26Los reyes de la tierra se rebelan
y los gobernantes se alían
contra el Señor y contra su Ungido’. +4:26 Cristo (griego) y Mesías (hebreo) significan ambos el Ungido.+4:26 Salmo 2:1-2

27“En efecto, en esta ciudad se aliaron Herodes y Poncio Pilato, con los gentiles y el pueblo de Israel, contra tu santo siervo Jesús, a quien tú ungiste. 28Se juntaron para hacer lo que tu poder y tu voluntad ya habían determinado que sucediera. 29Ahora, Señor, toma en cuenta sus amenazas y concede a tus siervos que anuncien tu mensaje con toda valentía. 30Extiende tu mano para sanar y realizar señales y prodigios en el nombre de tu santo siervo Jesús.”
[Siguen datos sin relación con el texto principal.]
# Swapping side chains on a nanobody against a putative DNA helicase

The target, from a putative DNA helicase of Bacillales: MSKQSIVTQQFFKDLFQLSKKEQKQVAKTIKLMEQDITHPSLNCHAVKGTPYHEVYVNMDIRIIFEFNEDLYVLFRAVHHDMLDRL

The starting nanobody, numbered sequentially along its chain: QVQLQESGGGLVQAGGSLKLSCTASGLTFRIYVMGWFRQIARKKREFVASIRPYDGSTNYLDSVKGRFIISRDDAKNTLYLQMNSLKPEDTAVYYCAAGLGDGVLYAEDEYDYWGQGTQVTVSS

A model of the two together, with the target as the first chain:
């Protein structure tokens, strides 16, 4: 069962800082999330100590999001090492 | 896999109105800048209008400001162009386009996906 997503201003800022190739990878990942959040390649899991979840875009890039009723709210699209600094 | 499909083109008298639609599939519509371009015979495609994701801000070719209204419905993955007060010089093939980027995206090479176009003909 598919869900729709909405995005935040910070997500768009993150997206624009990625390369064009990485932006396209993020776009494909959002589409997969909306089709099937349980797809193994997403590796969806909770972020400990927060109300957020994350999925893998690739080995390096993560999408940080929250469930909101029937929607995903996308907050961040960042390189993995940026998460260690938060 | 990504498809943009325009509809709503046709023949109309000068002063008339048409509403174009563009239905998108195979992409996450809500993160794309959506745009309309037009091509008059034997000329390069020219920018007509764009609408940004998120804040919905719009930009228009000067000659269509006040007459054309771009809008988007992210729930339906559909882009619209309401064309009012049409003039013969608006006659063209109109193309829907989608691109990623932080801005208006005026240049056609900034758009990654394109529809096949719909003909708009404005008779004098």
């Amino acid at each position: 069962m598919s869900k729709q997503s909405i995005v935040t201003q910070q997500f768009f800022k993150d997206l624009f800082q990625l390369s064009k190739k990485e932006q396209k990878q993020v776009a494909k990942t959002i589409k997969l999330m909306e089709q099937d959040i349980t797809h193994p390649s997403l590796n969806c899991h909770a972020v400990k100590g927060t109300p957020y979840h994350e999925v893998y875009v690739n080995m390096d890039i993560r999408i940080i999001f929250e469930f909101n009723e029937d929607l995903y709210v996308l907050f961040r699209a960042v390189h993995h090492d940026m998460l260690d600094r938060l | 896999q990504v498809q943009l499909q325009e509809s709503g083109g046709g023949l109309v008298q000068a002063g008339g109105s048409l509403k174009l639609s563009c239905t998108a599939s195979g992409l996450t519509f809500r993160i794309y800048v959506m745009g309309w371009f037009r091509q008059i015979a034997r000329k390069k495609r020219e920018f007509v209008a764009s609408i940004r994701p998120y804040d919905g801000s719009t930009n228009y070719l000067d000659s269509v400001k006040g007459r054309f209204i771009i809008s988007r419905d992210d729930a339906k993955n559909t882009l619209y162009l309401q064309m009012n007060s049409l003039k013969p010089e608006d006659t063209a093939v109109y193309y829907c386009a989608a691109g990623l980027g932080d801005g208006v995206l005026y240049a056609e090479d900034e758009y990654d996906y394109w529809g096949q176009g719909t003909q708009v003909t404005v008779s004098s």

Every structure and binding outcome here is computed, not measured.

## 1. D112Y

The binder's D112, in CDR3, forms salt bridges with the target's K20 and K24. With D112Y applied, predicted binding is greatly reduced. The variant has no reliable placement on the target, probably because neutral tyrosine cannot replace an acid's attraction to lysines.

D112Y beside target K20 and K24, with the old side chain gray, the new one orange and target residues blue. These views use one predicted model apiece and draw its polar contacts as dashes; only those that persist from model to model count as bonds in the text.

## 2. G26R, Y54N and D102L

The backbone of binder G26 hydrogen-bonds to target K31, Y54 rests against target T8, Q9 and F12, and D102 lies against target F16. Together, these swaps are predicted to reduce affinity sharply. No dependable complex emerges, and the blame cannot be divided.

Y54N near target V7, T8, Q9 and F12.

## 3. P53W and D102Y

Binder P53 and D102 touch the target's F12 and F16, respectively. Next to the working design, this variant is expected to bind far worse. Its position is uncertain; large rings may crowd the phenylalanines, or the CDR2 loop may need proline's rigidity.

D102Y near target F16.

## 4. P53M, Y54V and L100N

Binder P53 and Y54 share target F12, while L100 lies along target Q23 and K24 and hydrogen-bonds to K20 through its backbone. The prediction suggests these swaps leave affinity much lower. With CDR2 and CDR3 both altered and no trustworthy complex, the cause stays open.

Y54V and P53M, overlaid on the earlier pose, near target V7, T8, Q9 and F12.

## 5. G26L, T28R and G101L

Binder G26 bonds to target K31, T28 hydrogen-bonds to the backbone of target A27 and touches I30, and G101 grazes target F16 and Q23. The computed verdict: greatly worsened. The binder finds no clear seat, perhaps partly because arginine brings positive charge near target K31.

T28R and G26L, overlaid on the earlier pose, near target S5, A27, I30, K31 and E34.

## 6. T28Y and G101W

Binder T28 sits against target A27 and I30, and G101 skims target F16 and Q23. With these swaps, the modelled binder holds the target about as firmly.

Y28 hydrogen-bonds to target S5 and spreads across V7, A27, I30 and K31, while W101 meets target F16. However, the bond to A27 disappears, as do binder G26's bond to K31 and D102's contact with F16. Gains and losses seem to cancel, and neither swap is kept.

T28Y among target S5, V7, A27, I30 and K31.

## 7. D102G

31Después de orar, el lugar donde estaban reunidos tembló. Todos fueron llenos del Espíritu Santo y anunciaban la palabra de Dios con valentía.

32Todos los creyentes eran de un solo sentir y pensar. Nadie consideraba suya ninguna de sus posesiones, sino que compartían todo lo que tenían. 33Con gran poder los apóstoles daban testimonio de la resurrección del Señor Jesús, y Dios derramaba su abundante gracia sobre todos ellos. 34No había ningún necesitado entre ellos, porque los que poseían terrenos o casas los vendían, traían el dinero de lo vendido 35y lo ponían a disposición de los apóstoles. Luego se repartía a cada uno según su necesidad.

36José, un levita natural de Chipre, a quien los apóstoles llamaban Bernabé (que significa “Hijo de Consolación”), 37vendió un terreno que tenía y trajo el dinero para ponerlo a disposición de los apóstoles.